Resilient people are situationally aware. They understand their emotional reactions and the behavior of those around them. By remaining aware, they can maintain control of a situation and think of new ways to tackle problems. In many cases, resilient people emerge stronger after such difficulties.
But what is the underlying reason that some people are more resilient than others? Even though they experience similar traumatic events or possibly the same traumatic event, the degree of getting affected by it is different in each one of us. It is kind of like a Traumatic Brain Injury. They are both like snowflakes, and no two are the same.
According to Donald Meichenbaum, 60% of North Americans will face traumatic events in their lives, out of which 70% become resilient, and 30% will suffer harmful adverse effects. What causes this difference? Building resilience isn’t just about you. Your environment, atmosphere, friends, family, and financial predicament also make a difference in how you react to specific situations.
- Resilient people see difficulties with the mindset of growth and challenge. They take failure as a learning experience instead of falling apart, and that mentality keeps them going.
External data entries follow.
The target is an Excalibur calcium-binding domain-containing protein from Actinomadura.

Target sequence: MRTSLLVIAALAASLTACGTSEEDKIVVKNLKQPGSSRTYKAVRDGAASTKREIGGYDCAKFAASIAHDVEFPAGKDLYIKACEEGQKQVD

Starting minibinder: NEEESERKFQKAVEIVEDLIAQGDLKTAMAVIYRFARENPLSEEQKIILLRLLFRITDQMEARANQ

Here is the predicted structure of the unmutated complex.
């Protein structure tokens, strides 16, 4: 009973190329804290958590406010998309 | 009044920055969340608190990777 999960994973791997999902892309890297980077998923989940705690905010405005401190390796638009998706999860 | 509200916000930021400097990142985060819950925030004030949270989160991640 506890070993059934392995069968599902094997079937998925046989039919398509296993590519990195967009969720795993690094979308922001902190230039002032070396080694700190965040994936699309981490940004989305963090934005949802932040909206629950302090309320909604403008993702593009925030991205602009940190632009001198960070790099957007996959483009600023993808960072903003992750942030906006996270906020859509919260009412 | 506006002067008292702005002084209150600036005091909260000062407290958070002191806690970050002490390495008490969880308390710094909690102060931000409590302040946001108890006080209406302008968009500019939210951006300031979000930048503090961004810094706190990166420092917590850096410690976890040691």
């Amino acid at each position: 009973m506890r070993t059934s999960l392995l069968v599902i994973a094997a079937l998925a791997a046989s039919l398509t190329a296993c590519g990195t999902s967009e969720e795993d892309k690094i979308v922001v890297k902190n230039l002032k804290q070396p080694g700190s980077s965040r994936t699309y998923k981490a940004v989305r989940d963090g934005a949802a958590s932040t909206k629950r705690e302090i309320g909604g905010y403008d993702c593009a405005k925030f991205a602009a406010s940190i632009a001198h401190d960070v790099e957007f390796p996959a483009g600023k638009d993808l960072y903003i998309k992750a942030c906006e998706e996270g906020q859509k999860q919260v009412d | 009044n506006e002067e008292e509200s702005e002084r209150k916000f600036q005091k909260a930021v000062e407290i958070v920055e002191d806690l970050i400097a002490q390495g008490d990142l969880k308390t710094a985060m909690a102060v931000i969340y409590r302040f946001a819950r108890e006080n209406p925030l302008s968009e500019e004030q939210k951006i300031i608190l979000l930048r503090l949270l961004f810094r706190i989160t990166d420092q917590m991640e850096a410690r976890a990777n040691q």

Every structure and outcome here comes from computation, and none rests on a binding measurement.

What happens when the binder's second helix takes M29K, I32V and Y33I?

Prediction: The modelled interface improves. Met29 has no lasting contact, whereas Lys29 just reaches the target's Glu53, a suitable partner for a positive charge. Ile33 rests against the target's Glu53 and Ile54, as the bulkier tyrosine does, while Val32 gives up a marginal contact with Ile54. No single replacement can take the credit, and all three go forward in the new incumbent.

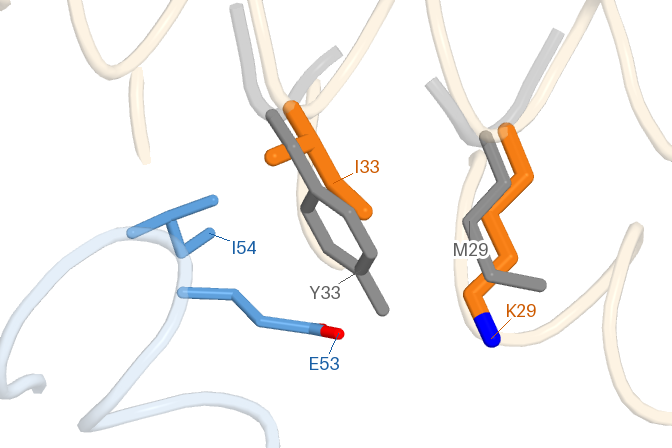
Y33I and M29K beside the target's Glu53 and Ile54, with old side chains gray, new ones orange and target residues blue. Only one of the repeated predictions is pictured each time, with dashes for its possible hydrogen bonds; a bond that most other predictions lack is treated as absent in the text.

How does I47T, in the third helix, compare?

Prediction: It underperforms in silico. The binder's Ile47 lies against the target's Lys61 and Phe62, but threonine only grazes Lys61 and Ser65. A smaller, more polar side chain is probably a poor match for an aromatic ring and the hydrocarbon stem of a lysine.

- They show commitment and set specific goals to keep themselves positive with a sense of purpose. They know that they have responsibilities and an image to protect.
- It is commonly seen in resilient people that they have self-awareness, confidence, calmness, and self-control. They know what they can do to make an impact. Instead of stressing over uncontrollable things and falling apart, they invest their time in what they can control and improve.
If you are looking to be resilient, you must first know what it is. Once the map is clear, the path will be clearer to understand.
So, how do you apply this to your life?
Take one step at a time. Start by first working on your self-awareness, self-confidence, and health. After that, adopt an optimistic approach and find your purpose, goals, and ambition. You will know your true potential, and with that in mind, you will stay motivated to keep on this path regardless of the obstacles.